The County government of Kilifi has attributed its low collection of revenue to failure by most property owners to pay dues.
The County Chief Officer for Lands Dr. James Kapanya Nguzo said a huge chunk of the Sh1 billion raised locally by the county government annually comes from about 13,000 properties yet the county is endowed with more than that number.
He said the County government conducted a valuation exercise for all ratable properties and registered some 46,000 such properties and prepared a draft valuation roll that if adopted could see local revenue triple.
Dr. Nguzo was addressing journalists at the Takaye Multipurpose Hall in Malindi Sub County where a mobile valuation court had been sitting to hear objections lodged to the county government by property owners not happy with the valuation of their properties.
“We carried out a valuation of properties in the county last year and registered about 46,000 properties, meaning that only about 30 percent of the property owners are paying rates to the county government,” he said.
“As we speak, the County government has a roll of only 13,000 properties, and remember lands rates are the key source of county governments’ local revenue. The valuation roll that we are making is more than triple as it has 46,000 properties,” he said.

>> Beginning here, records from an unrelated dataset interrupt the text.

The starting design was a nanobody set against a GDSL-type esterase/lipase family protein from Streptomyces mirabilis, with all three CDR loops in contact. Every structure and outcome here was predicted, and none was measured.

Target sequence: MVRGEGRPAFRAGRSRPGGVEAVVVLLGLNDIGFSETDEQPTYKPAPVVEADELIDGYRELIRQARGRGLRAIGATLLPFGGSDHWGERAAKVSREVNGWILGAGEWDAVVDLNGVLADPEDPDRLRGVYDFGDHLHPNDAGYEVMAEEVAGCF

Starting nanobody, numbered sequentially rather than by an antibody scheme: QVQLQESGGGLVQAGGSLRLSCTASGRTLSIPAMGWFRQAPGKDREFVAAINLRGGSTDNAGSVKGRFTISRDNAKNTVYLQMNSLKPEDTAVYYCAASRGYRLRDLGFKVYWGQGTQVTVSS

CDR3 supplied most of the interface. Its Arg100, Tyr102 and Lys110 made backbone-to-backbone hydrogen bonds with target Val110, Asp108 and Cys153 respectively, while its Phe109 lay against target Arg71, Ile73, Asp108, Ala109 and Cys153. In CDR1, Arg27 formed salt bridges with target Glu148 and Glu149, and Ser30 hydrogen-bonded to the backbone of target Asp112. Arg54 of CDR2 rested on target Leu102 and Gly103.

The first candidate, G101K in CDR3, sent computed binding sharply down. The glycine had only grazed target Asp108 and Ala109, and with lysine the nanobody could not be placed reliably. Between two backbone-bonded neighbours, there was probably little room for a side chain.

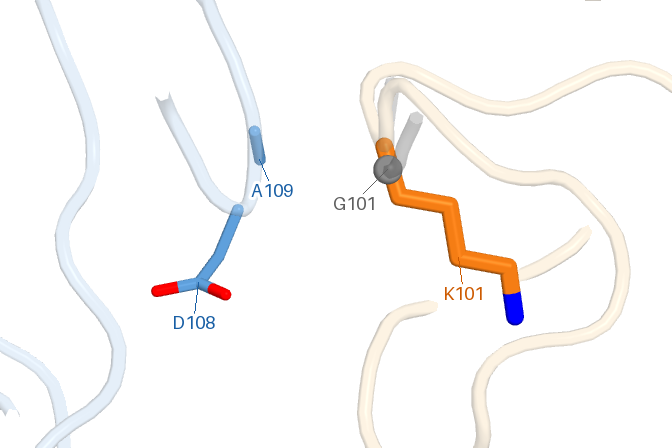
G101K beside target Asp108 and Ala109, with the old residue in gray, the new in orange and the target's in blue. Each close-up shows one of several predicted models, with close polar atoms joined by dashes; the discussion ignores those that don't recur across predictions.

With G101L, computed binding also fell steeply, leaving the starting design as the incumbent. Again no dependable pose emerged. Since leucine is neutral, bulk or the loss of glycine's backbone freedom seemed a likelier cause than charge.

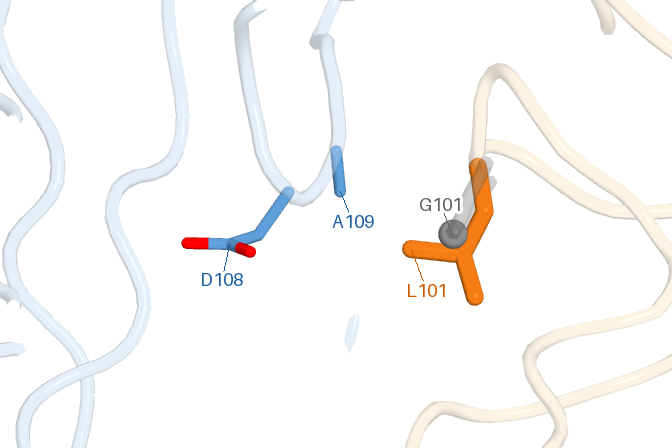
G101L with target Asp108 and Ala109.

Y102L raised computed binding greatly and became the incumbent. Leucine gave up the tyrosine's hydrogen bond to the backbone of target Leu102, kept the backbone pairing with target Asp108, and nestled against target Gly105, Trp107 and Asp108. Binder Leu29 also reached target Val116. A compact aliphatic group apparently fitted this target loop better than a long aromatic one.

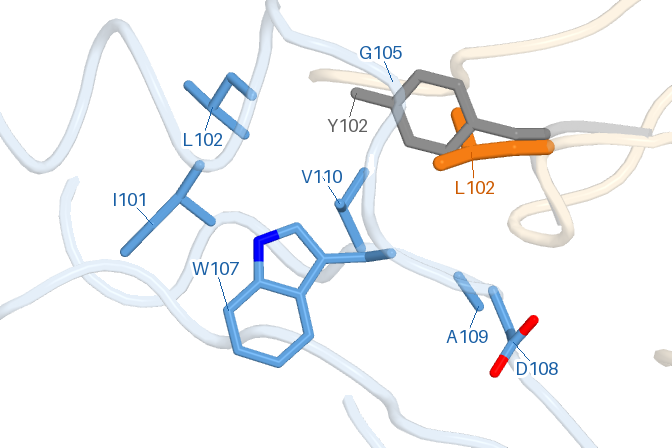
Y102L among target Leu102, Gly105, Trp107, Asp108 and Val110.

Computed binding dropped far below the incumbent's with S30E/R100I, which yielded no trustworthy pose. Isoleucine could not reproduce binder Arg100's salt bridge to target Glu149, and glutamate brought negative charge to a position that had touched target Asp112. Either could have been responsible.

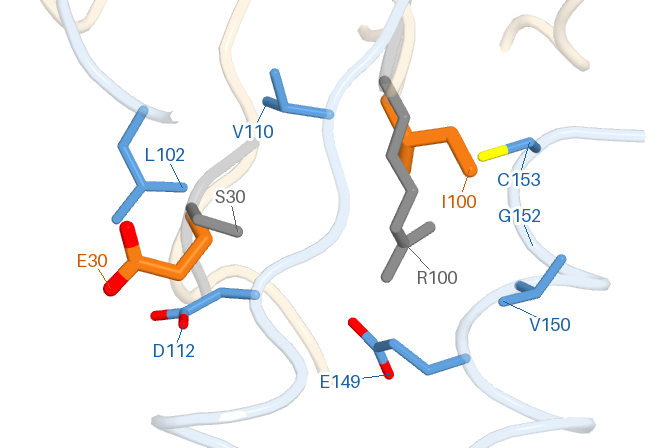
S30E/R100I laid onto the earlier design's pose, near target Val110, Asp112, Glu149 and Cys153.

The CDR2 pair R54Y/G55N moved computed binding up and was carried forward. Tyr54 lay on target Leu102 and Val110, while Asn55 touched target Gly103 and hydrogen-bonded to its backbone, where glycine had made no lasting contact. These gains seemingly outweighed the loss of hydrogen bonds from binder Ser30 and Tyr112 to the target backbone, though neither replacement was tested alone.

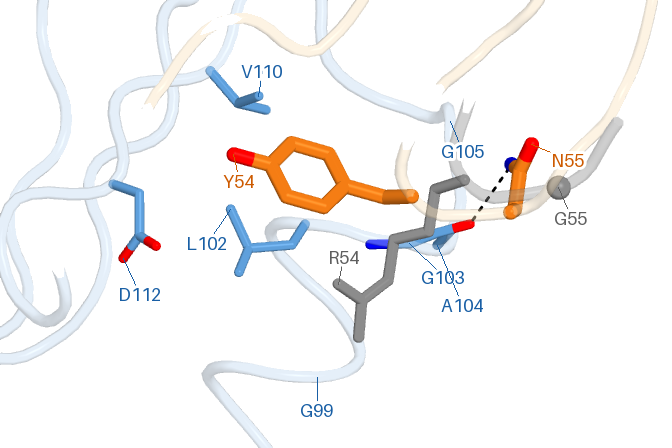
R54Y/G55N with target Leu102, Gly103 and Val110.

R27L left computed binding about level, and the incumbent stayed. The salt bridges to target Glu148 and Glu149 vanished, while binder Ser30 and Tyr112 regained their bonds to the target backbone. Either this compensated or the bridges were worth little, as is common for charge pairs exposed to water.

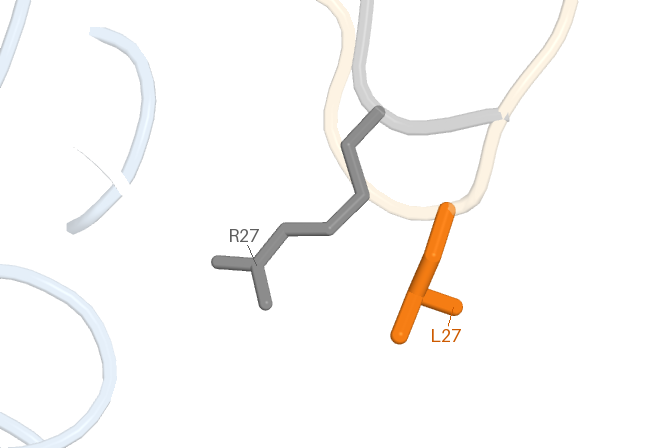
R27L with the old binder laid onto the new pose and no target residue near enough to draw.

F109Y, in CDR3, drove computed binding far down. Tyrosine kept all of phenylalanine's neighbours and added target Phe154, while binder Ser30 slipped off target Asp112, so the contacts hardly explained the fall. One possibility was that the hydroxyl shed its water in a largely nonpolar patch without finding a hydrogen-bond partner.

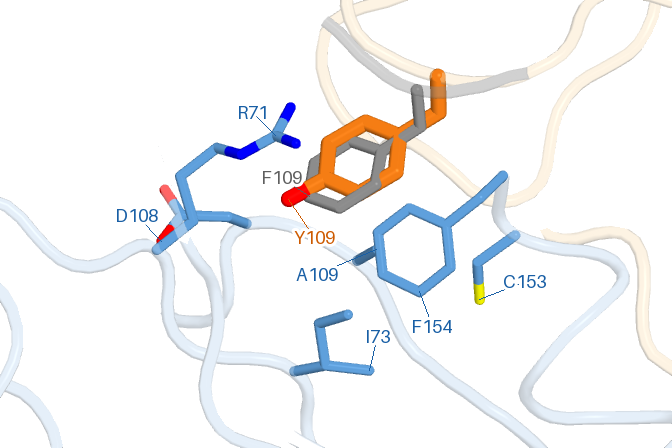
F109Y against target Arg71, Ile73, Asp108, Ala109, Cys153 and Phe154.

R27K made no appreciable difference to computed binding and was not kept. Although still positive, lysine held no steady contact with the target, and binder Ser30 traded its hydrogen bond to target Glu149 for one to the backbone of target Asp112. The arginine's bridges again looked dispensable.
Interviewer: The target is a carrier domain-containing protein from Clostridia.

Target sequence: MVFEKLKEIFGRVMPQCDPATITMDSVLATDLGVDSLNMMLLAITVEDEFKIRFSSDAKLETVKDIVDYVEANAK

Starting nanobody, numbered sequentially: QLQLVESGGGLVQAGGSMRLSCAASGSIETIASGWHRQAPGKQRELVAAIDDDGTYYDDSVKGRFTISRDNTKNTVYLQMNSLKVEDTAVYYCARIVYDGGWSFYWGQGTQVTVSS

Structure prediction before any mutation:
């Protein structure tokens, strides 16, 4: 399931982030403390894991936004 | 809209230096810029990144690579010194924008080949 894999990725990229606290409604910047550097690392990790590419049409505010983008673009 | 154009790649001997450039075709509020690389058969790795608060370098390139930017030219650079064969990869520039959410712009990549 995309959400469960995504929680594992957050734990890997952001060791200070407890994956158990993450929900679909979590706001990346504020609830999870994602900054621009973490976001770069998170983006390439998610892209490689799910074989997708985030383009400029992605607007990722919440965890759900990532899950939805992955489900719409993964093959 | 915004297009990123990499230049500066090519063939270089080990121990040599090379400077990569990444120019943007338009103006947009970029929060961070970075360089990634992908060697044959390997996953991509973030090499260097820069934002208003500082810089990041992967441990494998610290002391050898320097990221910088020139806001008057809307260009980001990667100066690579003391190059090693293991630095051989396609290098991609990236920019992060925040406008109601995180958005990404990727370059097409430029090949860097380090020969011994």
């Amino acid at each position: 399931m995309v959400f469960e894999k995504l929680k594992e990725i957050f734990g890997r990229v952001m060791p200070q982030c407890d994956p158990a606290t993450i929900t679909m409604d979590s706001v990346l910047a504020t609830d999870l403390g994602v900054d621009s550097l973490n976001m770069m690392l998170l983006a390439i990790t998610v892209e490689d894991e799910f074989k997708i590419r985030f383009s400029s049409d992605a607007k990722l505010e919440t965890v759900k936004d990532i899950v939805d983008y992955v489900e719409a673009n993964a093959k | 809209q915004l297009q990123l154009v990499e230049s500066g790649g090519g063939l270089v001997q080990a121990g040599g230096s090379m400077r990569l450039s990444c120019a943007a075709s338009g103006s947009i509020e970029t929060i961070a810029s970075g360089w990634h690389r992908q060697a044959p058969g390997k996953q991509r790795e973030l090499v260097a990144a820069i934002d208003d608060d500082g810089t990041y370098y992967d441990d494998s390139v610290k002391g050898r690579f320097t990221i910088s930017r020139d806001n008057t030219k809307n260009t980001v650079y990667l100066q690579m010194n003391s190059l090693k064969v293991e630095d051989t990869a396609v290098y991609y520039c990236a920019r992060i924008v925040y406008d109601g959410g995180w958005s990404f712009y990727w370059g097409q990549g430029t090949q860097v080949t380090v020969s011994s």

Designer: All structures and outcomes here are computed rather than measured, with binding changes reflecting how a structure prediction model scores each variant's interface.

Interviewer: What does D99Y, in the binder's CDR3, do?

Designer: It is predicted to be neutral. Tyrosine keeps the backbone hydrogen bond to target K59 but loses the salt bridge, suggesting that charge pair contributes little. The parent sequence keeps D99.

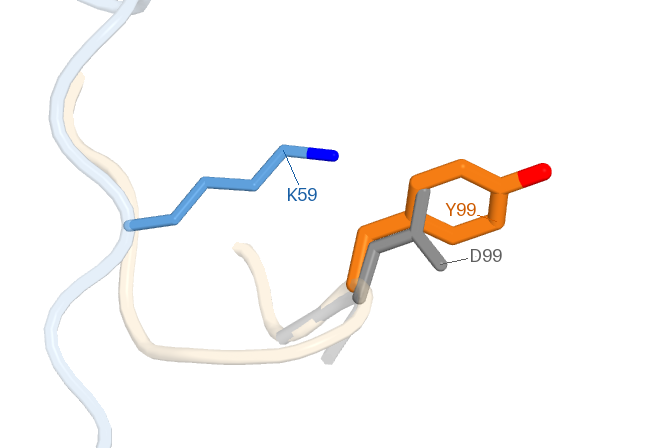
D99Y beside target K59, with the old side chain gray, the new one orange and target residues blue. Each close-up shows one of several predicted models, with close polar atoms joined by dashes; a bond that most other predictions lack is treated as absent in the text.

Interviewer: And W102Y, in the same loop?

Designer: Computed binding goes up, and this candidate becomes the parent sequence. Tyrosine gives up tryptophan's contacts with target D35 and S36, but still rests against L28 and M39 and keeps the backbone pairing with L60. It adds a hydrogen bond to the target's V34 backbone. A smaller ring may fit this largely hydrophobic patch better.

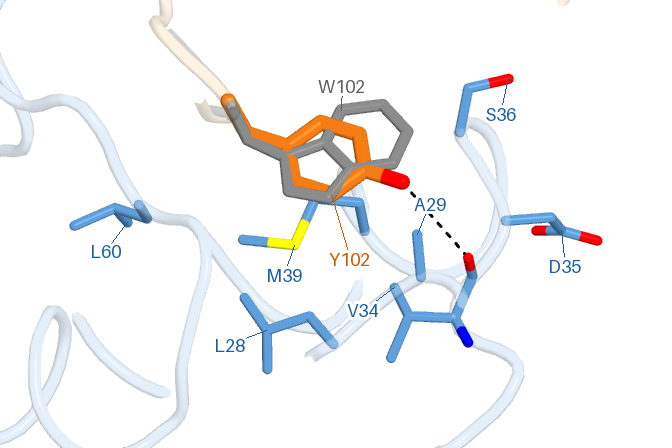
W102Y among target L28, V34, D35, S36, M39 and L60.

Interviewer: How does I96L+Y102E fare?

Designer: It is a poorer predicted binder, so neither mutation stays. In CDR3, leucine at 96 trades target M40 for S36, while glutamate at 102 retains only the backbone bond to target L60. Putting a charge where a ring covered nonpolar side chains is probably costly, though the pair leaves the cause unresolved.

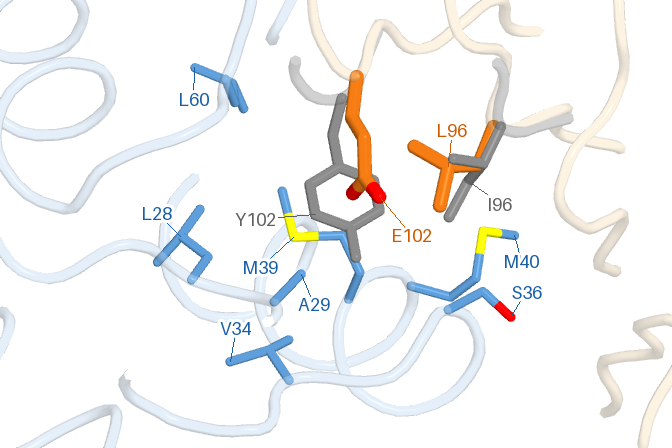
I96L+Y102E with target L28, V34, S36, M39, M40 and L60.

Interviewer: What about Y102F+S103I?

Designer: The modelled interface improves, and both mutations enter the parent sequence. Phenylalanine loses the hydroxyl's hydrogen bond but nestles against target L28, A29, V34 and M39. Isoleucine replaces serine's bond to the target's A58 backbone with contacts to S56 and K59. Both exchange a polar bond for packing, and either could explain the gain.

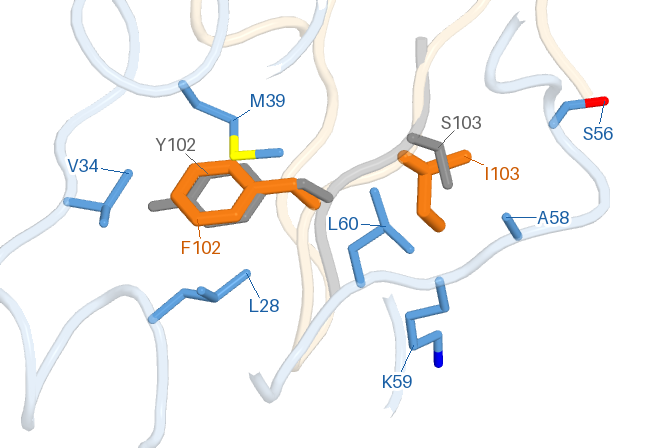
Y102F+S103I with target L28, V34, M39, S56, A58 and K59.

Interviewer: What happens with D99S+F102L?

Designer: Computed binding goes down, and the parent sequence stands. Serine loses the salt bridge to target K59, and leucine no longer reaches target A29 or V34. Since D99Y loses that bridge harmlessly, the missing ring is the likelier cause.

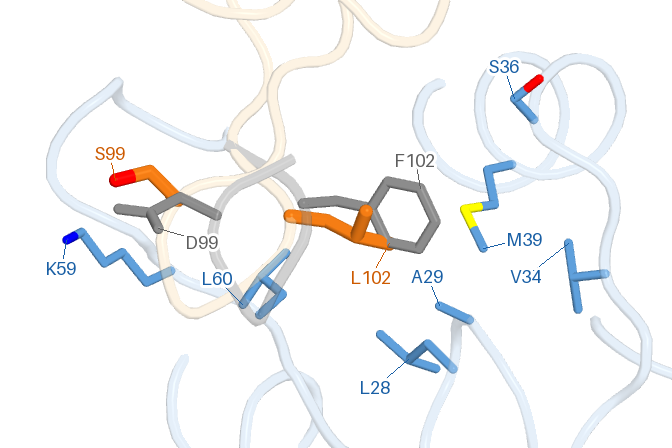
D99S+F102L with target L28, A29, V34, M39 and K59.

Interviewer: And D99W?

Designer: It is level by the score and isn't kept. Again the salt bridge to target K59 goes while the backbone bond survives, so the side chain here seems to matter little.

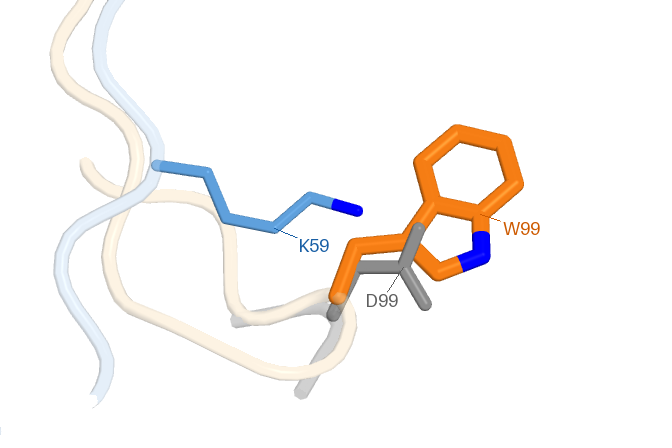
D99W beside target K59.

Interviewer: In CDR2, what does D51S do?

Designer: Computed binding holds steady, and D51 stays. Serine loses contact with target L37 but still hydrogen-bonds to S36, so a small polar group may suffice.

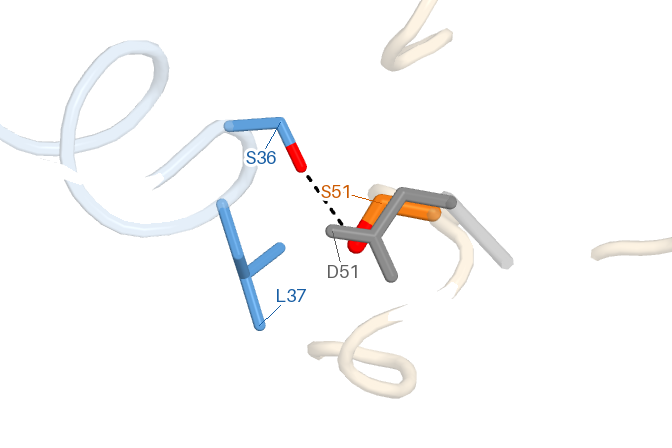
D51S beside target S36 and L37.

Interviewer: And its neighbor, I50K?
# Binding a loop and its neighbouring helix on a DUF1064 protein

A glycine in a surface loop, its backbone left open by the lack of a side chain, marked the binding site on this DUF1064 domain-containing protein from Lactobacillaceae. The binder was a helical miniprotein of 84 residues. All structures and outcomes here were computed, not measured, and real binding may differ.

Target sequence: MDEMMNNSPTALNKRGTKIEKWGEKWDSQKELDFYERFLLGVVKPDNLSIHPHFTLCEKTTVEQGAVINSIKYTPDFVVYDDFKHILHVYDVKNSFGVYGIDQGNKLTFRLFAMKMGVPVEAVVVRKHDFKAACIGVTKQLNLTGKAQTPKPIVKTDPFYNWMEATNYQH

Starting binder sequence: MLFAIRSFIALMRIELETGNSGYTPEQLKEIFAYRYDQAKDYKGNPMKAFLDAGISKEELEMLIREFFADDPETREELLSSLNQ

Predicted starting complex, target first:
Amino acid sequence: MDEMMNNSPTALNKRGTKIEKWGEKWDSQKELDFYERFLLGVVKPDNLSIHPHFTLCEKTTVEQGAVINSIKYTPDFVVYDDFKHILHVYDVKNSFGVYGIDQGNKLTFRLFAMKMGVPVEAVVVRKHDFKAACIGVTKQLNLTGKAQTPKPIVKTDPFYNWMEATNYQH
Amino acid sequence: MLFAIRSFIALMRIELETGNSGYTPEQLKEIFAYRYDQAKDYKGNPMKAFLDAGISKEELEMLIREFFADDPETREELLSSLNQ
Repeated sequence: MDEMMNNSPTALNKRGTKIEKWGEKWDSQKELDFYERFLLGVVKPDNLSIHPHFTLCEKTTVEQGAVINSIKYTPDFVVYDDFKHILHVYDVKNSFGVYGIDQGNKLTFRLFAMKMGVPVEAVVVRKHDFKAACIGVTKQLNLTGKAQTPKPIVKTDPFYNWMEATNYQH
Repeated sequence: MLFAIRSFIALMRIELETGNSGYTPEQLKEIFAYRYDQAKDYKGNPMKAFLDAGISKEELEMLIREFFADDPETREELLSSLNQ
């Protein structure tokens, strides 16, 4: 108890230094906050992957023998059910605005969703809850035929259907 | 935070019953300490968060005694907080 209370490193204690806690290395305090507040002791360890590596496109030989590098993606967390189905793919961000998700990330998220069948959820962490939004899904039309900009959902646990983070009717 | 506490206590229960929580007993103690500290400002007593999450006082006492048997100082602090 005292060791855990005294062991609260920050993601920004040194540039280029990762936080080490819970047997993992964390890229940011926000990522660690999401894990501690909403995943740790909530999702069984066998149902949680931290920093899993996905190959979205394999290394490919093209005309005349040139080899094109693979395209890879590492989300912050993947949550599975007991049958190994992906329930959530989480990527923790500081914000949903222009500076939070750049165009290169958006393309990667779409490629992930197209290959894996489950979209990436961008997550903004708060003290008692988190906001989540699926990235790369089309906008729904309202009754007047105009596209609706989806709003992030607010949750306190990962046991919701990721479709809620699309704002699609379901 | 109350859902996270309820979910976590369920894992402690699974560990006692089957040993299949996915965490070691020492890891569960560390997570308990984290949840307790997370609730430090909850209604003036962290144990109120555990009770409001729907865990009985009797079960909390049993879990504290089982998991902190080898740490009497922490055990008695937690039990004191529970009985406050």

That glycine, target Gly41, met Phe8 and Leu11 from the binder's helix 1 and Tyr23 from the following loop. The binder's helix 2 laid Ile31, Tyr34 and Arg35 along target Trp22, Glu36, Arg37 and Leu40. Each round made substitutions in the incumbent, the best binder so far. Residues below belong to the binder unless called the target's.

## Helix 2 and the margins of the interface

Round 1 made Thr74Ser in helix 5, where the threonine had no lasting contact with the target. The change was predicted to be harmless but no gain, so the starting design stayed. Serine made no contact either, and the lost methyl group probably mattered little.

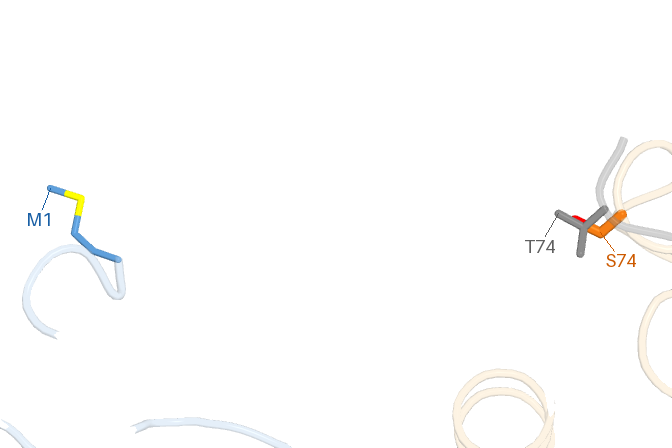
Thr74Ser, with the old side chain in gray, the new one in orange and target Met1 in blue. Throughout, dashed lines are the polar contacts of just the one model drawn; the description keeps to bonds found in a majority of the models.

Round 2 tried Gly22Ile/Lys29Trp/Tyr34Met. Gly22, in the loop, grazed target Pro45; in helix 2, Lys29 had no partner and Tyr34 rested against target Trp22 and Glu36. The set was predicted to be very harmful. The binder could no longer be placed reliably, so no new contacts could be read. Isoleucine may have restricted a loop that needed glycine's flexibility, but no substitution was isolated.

However, he said, some 765 property owners lodged complaints with the county government, claiming their properties had been over-valued leading to the establishment of the valuation court to listen to the complaints and make a determination.
“This means that more than 98 percent of the owners of properties captured in the valuation support the exercise,” he said.
Dr. Nguzo said the aim of drafting a new valuation roll was to increase the amount of revenue collected locally with a view to providing better services to county residents.
He said the rate payers captured in the draft valuation roll do not include property owned by squatters on government and private land, which if captured would make the county government rake billions of shillings in land rates.
Many urban centres in the county, he explained are inhabited by tens of thousands of squatters who have built expensive houses but are not paying land rates because they do not have ownership documents.